● **How to complete this task**: Search the entries below for the line containing "Result: Neutral; predicted"; from there to the end, return every line exactly and add nothing.

Records contained in a dataset:

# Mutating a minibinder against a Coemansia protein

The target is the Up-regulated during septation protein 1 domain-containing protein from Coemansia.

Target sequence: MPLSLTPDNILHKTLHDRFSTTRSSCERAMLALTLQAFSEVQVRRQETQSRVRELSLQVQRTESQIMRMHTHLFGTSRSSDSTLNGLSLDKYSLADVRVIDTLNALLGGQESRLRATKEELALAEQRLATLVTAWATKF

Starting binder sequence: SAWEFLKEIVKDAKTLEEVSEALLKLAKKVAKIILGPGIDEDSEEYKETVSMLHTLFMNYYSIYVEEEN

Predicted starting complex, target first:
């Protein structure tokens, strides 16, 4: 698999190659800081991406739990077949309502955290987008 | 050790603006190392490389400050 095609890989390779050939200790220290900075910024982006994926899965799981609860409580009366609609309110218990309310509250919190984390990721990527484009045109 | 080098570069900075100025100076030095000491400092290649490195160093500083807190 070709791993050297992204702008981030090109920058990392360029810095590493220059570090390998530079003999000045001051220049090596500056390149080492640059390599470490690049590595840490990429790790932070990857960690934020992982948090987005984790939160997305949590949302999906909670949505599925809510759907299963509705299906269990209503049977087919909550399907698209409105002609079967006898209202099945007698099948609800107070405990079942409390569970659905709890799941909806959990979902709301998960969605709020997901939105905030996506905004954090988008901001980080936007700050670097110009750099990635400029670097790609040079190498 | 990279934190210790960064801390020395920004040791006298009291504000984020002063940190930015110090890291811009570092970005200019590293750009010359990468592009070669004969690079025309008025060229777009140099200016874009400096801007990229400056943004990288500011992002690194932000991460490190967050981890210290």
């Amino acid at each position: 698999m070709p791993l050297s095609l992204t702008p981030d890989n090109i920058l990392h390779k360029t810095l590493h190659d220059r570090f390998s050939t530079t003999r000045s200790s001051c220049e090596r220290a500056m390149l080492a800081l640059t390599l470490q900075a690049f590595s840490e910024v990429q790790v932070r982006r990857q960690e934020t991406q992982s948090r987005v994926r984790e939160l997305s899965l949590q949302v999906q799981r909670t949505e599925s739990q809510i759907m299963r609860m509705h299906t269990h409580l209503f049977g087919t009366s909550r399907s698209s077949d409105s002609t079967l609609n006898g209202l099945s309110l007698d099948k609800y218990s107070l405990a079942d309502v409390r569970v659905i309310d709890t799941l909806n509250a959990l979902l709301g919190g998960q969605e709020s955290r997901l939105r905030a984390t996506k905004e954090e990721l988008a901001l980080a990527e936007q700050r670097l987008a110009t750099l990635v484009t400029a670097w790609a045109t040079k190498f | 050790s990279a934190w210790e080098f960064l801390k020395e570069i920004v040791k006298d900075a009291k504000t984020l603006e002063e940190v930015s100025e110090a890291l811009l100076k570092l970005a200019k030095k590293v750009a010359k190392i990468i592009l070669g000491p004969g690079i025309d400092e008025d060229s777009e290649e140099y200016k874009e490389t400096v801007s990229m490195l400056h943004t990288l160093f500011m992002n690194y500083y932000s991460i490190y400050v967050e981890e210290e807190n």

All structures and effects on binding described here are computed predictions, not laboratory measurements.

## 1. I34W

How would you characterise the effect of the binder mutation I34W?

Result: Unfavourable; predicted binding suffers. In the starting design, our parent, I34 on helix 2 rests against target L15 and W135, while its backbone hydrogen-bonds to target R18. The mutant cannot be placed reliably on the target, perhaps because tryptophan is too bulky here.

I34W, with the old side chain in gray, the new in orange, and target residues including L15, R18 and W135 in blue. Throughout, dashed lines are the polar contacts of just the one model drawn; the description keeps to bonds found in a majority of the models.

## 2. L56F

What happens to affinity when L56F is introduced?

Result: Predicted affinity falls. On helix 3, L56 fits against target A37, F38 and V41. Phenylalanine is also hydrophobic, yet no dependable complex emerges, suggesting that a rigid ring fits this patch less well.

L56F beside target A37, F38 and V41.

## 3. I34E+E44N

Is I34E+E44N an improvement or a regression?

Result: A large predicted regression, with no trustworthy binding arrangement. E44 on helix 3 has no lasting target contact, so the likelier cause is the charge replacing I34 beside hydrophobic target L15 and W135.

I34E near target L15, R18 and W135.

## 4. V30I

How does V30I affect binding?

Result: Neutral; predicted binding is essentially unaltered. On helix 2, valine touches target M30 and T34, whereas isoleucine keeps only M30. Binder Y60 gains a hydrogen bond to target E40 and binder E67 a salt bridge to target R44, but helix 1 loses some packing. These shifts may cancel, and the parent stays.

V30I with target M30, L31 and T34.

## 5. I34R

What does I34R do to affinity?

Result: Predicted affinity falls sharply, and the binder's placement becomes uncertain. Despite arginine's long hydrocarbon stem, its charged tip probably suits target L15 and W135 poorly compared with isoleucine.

● **Result below**:
Result: Neutral; predicted binding is essentially unaltered. On helix 2, valine touches target M30 and T34, whereas isoleucine keeps only M30. Binder Y60 gains a hydrogen bond to target E40 and binder E67 a salt bridge to target R44, but helix 1 loses some packing. These shifts may cancel, and the parent stays.

V30I with target M30, L31 and T34.

## 5. I34R

What does I34R do to affinity?

Result: Predicted affinity falls sharply, and the binder's placement becomes uncertain. Despite arginine's long hydrocarbon stem, its charged tip probably suits target L15 and W135 poorly compared with isoleucine.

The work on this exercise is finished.